In the afternoon the skies looked even grayer. We past collections of rusting
conical fisherman's traps. That's not
traps to catch fishermen but rather I'm guessing the fish as they are swept downstream
by the outgoing tide on the Severn.
The foreshore was littered with
driftwood and other detritus from the winter storms. There was enough here to heat your house for
the year. Now there's an idea. We kept getting glimpses of the Severn Bridge
in the distance. It wouldn't be long
till I'm walking over that hopefully but not today.
Near the buried trig point at Caldicot Moor, looking west along the sea defences. |
We stopped walking in Caldicot, just
past the firing range.
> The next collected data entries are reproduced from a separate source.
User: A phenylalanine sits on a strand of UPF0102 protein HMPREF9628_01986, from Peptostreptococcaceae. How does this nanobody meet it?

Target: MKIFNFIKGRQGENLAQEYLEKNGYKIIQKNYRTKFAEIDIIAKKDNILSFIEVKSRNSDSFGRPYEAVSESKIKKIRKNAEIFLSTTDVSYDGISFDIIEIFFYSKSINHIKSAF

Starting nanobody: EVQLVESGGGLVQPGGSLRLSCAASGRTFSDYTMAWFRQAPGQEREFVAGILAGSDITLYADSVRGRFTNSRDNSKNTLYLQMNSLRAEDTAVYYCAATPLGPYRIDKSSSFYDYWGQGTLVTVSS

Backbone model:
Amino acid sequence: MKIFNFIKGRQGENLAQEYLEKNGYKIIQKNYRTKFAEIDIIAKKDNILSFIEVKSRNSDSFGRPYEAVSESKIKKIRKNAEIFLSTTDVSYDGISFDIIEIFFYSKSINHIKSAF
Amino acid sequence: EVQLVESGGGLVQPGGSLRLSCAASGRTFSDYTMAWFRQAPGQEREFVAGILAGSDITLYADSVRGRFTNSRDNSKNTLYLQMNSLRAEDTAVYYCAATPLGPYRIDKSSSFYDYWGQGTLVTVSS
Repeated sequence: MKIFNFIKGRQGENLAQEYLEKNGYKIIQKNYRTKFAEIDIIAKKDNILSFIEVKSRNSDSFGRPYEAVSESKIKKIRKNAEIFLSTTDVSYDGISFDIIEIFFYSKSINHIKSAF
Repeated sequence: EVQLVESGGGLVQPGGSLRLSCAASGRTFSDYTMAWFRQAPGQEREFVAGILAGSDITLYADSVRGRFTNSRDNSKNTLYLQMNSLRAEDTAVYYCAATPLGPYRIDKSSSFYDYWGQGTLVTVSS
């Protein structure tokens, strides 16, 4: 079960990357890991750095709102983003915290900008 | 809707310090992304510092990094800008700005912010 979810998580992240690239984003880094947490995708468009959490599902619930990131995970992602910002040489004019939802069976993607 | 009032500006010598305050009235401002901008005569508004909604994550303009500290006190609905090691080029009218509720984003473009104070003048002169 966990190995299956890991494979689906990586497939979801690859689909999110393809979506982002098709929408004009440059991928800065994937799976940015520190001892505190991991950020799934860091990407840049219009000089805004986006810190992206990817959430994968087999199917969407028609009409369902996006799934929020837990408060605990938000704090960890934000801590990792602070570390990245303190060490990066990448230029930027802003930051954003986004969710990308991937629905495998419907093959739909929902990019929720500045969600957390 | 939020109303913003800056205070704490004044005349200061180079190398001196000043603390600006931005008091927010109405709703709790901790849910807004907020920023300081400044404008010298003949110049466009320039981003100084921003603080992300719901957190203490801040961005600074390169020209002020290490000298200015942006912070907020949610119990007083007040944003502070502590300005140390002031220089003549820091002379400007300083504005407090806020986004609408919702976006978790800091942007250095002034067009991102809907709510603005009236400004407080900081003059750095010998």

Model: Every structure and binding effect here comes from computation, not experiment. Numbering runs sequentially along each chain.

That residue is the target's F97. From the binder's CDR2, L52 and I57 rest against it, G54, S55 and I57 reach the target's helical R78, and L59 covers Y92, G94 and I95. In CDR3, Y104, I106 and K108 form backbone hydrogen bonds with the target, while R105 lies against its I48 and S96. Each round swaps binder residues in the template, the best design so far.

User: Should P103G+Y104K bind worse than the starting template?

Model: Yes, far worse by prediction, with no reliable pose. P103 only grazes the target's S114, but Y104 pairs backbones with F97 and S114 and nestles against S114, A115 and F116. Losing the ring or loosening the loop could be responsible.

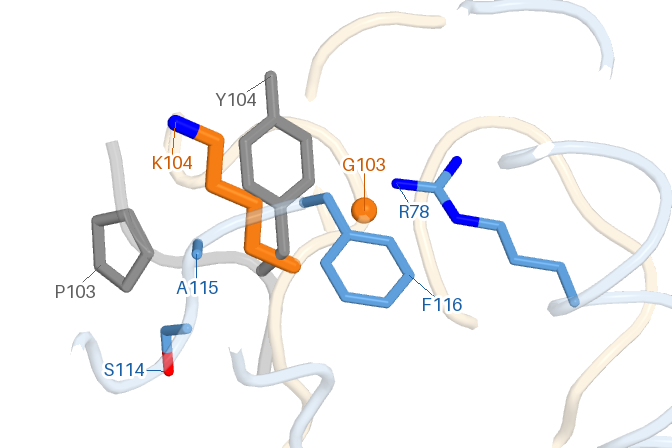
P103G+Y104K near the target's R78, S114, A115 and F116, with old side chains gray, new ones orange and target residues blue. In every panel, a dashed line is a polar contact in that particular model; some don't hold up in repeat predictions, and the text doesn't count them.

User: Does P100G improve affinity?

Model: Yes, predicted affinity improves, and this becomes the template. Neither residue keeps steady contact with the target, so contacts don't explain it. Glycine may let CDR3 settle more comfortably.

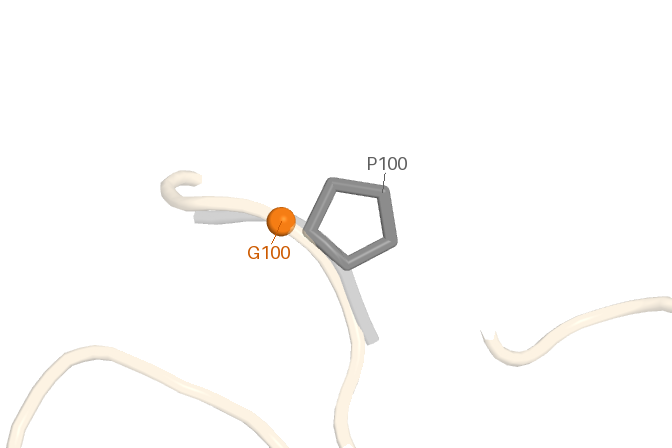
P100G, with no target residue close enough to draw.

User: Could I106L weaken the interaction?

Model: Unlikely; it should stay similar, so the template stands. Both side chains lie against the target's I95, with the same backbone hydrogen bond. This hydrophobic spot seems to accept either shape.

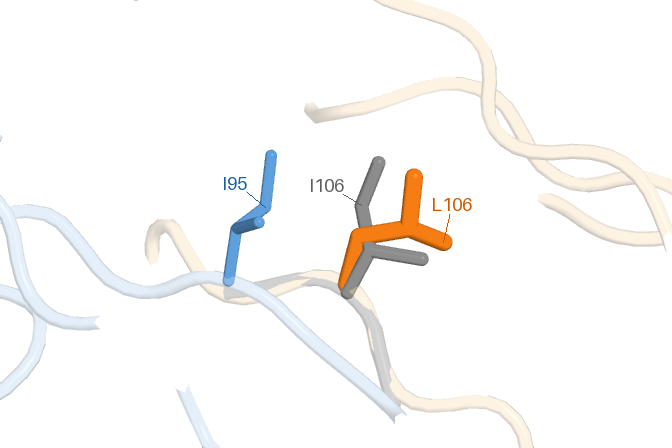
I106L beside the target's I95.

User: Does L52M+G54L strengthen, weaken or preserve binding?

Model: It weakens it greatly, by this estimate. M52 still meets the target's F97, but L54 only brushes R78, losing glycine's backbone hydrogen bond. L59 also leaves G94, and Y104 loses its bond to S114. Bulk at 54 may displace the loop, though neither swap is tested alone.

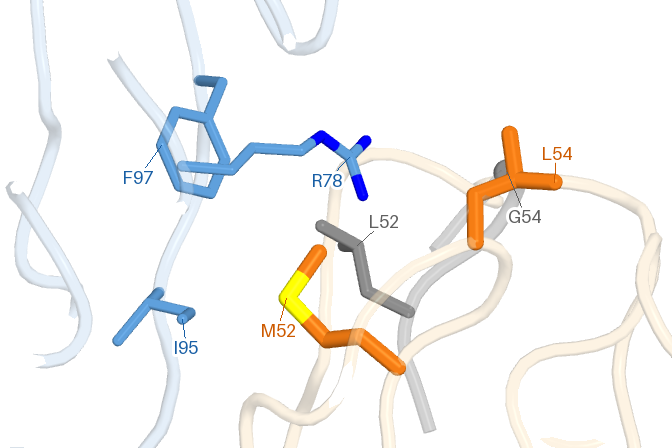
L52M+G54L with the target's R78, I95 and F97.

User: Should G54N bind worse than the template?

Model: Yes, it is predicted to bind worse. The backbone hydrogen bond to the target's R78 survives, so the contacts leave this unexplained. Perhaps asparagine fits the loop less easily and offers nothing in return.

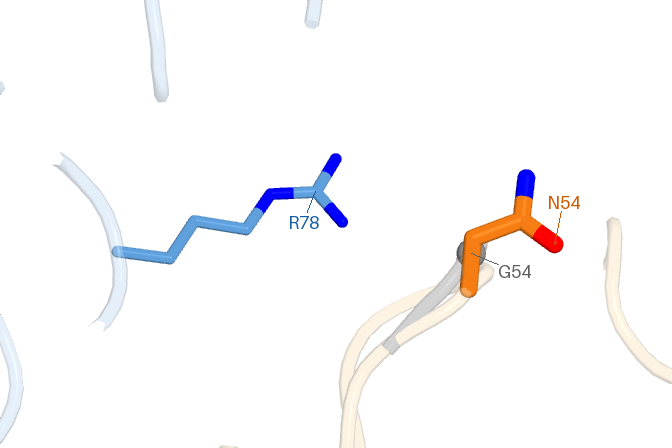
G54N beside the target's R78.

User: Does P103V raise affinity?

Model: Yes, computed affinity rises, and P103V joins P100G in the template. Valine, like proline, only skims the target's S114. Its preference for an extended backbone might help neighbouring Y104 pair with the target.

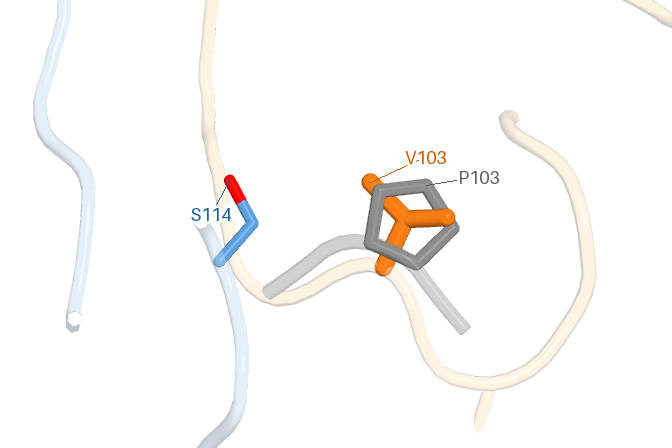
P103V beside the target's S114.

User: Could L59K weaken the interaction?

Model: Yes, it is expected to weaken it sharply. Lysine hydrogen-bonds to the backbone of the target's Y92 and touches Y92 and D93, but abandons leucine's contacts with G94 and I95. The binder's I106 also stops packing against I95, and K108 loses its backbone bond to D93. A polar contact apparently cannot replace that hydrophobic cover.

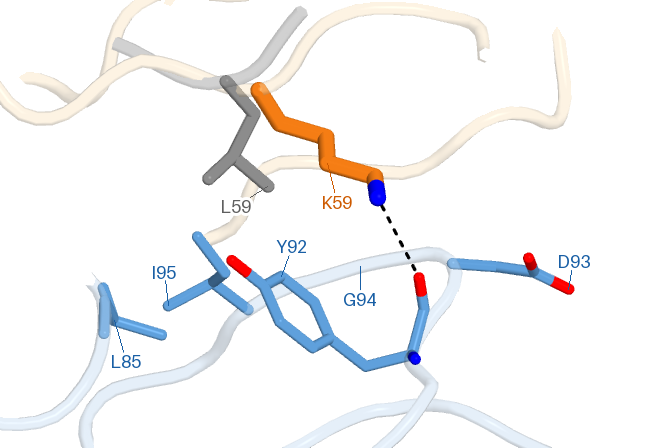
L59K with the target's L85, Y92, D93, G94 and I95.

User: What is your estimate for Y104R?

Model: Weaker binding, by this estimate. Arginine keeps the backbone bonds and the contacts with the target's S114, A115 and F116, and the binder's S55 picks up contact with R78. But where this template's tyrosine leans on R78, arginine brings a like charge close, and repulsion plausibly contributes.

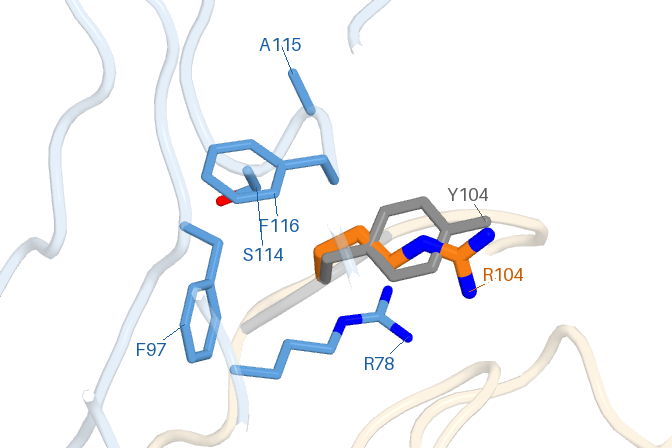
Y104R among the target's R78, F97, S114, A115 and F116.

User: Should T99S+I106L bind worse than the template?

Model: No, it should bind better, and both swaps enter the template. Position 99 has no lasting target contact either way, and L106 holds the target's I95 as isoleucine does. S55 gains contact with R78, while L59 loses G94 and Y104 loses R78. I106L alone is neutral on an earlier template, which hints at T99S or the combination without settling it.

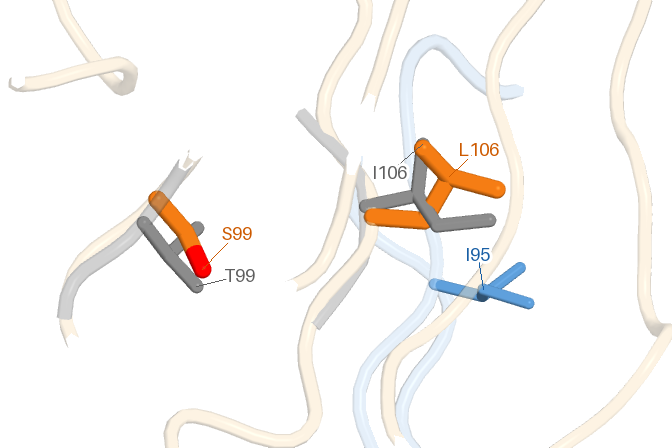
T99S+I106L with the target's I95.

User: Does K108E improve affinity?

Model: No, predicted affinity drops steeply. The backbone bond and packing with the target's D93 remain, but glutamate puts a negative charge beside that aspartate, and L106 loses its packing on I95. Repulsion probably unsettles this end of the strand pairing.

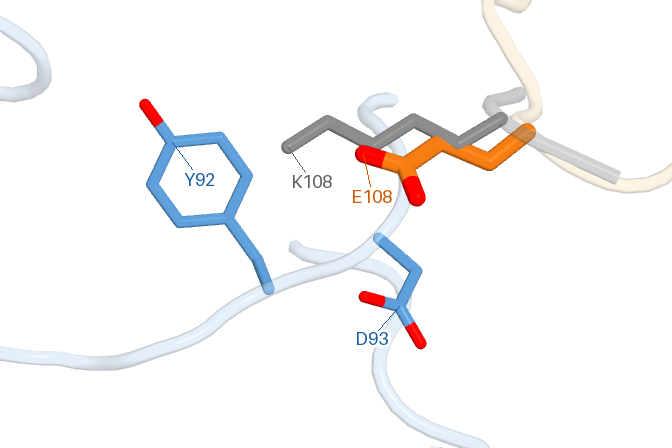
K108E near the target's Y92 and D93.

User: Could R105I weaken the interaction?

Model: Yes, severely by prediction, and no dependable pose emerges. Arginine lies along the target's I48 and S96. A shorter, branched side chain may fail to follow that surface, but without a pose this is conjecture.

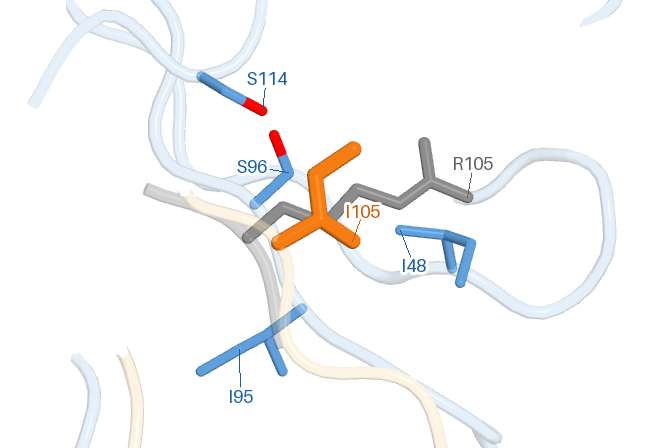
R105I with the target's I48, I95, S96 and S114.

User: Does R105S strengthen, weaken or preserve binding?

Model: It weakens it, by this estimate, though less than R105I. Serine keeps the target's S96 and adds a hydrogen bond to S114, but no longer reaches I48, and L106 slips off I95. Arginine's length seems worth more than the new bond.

Luckily it seemed the marksmen were also
taking Bank Holiday off. After crossing
some fields we were in the village and checked out the times of buses but in
the end caught a train back to Newport.
Just as we got on the train we heard a
voice call us. It was a friend we worked
with in Coventry and one of those unlikely coincidences you sometimes get of
bumping into people in the most odd places.
No doubt a clever statistician could explain it to me one day.
Back in Newport we hopped on a
bus. We'd been assured it was going to
Nash where we'd left the car but stopped a couple of miles short and evicted
us, not for bad behavior I don't think, more because it was on a Bank Holiday
timetable. Having walked a fair bit
already we hitched the last few miles to Nash and got a life no problem just as
it started to pour with rain. I hope the
bus driver was feeling guilty by now. Back in the car we drove back to Cardiff, had
a snack, loaded up the car and drove back to Coventry. A busy day indeed.